Anticipated Data Needs	Survey/count of travelers exposed to ATDM information. Customer satisfaction surveys. Subarea peak period and free flow travel times and speeds. Person travel time along subarea links (e.g. vehicle volume multiplied by vehicle occupancy) during free flow conditions and congested conditions. Trip length. Mode share and total trips for subarea. Total number of subarea users (annually) with ETC transponders. System information (e.g. miles of dynamically priced lanes or facilities). Total number of congested-related crashes by location within subarea. Count of total and actively managed parking stalls.
Data Resources and Partners	Data will need to be gathered from transportation management centers, State DOTs, cities, counties, toll authorities, transit agencies, and parking providers.
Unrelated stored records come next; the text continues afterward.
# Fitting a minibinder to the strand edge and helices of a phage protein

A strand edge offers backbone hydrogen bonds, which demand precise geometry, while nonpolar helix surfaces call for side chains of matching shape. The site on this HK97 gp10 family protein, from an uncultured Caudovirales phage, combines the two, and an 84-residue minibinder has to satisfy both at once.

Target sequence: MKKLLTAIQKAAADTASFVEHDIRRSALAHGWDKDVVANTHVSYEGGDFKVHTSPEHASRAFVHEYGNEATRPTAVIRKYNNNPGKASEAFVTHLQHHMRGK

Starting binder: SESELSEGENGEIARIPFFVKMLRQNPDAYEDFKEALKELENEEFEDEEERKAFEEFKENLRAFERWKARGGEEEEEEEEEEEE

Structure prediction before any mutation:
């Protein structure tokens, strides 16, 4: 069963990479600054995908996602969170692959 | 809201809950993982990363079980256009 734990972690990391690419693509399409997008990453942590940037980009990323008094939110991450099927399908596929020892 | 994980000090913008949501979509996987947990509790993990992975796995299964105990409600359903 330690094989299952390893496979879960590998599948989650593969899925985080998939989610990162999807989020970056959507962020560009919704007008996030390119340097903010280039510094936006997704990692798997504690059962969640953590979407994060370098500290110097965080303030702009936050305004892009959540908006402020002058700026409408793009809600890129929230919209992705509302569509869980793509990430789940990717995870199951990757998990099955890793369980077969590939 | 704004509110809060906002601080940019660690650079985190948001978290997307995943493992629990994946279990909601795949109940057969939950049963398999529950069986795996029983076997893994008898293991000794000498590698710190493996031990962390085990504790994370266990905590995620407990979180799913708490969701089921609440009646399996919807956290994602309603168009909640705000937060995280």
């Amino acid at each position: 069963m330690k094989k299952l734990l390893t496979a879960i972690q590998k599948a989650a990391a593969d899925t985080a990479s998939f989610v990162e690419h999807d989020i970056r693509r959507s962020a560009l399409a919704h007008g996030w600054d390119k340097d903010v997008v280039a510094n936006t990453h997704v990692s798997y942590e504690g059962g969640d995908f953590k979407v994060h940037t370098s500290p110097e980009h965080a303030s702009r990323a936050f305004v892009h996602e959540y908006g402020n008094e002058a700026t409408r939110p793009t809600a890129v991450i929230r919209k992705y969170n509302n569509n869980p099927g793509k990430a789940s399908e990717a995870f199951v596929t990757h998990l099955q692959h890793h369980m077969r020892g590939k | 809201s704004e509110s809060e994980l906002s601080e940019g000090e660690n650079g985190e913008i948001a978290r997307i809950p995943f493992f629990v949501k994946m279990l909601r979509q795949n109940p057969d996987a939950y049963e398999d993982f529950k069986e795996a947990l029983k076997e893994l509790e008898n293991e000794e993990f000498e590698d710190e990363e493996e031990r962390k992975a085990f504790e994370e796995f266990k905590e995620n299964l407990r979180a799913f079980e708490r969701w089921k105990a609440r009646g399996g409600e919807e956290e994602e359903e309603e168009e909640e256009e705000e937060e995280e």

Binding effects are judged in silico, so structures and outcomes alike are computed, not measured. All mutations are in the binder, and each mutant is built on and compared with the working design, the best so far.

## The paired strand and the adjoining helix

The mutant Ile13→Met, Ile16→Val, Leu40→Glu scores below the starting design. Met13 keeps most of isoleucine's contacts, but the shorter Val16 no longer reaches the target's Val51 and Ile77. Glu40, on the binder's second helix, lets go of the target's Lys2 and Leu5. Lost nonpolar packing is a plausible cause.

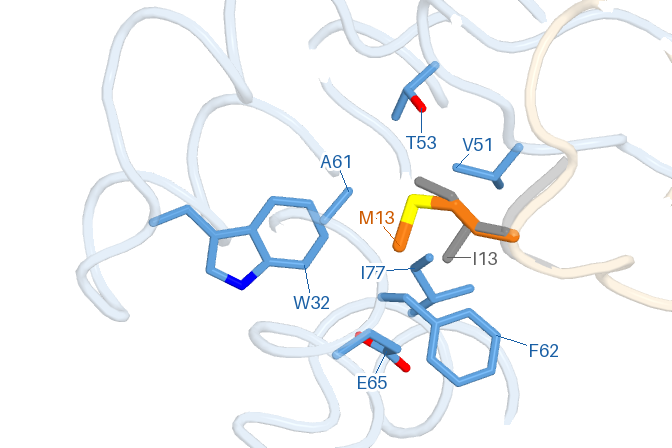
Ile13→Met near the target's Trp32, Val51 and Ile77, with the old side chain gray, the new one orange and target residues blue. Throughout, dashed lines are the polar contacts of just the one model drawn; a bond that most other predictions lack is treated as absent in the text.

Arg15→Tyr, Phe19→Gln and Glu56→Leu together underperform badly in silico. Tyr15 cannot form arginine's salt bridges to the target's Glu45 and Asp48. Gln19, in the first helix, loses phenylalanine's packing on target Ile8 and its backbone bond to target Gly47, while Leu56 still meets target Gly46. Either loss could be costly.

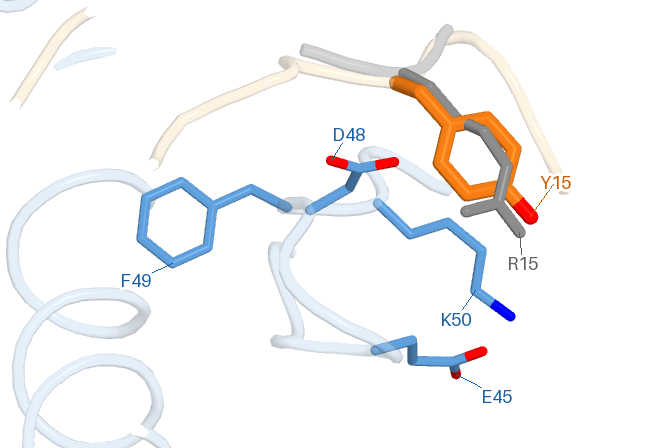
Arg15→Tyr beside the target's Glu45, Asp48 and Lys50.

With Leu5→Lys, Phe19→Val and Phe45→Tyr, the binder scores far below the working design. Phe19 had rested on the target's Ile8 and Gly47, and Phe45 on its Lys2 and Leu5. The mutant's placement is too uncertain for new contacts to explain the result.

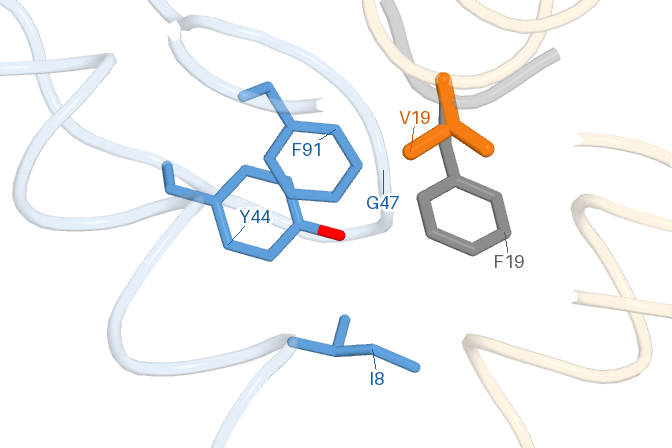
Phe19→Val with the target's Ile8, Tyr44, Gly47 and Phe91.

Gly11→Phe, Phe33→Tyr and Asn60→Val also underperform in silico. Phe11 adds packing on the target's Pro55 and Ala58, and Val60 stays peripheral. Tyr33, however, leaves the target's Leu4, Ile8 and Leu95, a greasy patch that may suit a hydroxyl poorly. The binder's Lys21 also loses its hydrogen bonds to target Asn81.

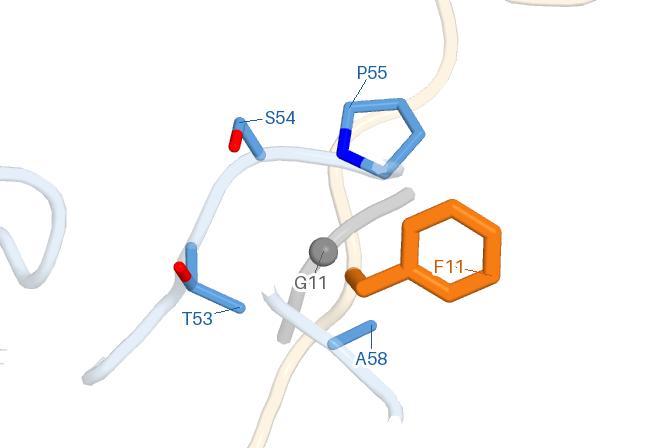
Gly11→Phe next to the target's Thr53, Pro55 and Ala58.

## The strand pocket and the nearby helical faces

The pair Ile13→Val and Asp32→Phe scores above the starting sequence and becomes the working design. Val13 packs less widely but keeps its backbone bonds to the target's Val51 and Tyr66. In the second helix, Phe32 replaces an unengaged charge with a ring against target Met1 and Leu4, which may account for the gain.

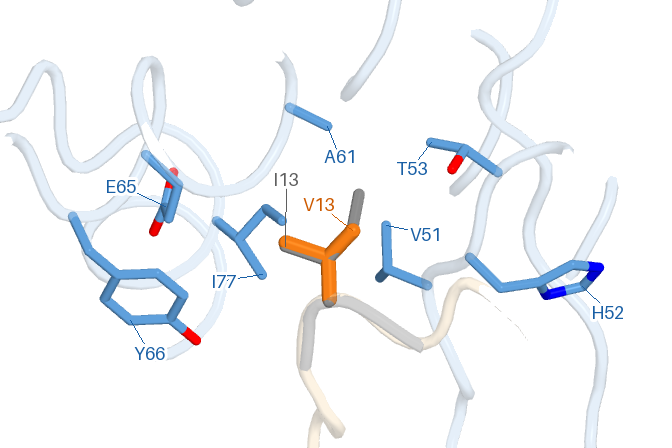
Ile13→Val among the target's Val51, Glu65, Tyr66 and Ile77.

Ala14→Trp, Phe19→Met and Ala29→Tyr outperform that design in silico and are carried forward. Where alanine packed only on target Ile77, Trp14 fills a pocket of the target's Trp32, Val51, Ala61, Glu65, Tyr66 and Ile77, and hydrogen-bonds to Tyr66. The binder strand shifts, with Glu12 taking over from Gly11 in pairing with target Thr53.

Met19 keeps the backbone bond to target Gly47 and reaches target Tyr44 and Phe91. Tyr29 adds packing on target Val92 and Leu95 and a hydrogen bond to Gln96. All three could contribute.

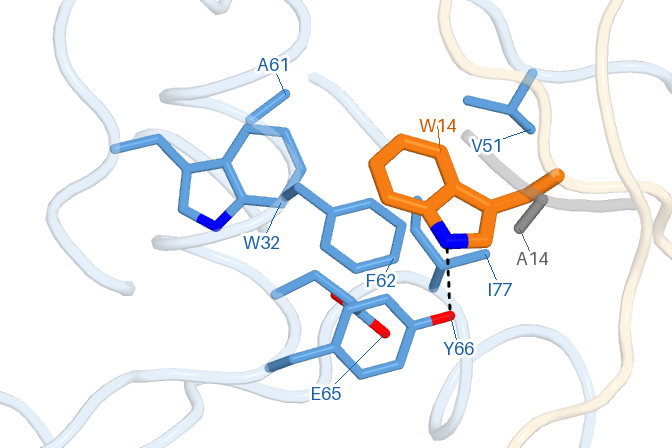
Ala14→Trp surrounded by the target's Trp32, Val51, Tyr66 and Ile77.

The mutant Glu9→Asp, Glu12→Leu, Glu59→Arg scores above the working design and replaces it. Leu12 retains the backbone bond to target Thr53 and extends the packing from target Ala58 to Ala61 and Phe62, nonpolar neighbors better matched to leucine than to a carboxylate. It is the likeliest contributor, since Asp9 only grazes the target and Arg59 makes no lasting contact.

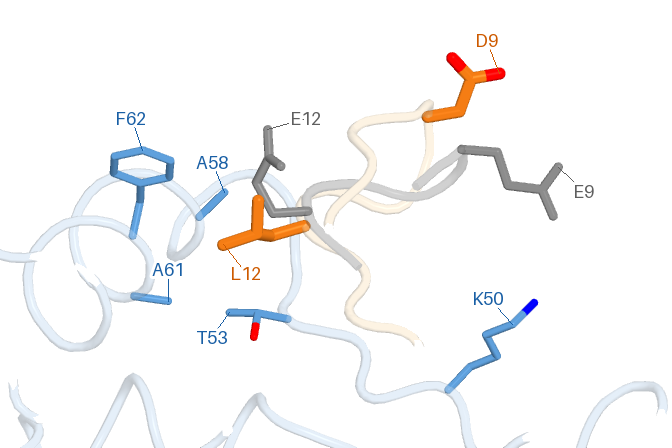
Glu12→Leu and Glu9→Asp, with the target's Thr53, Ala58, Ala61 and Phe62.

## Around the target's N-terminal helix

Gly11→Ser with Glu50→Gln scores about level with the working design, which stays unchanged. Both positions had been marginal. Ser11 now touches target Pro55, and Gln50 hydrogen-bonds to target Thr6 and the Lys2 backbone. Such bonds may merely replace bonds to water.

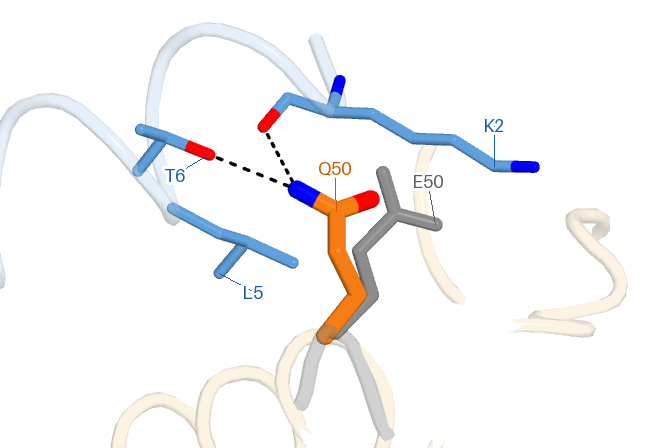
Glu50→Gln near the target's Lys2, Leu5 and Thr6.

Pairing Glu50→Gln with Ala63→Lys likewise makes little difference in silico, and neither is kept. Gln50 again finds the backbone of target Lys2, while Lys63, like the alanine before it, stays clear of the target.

TSMO Strategies to Consider	There are numerous TSMO strategies to consider to achieve ATDM objectives. The strategies are typically categorized as they relate to demand, traffic, or parking: Active Demand Management: Subarea monitoring. Subarea specific traveler information (including predictive information). Dynamic ridesharing. Active transit management: dynamic fare reduction, dynamic transit capacity assignment, on-demand transit, transfer connection protection. Dynamic/congestion pricing (also electronic toll collection). Active Traffic Management: Adaptive ramp metering. Dynamic re-routing. Dynamic truck restrictions. Active Parking Management: Dynamic overflow transit parking. Dynamic parking reservation. Dynamic wayfinding. Dynamically priced parking. Automated enforcement may also be considered to complement some of the strategies such as dynamic pricing.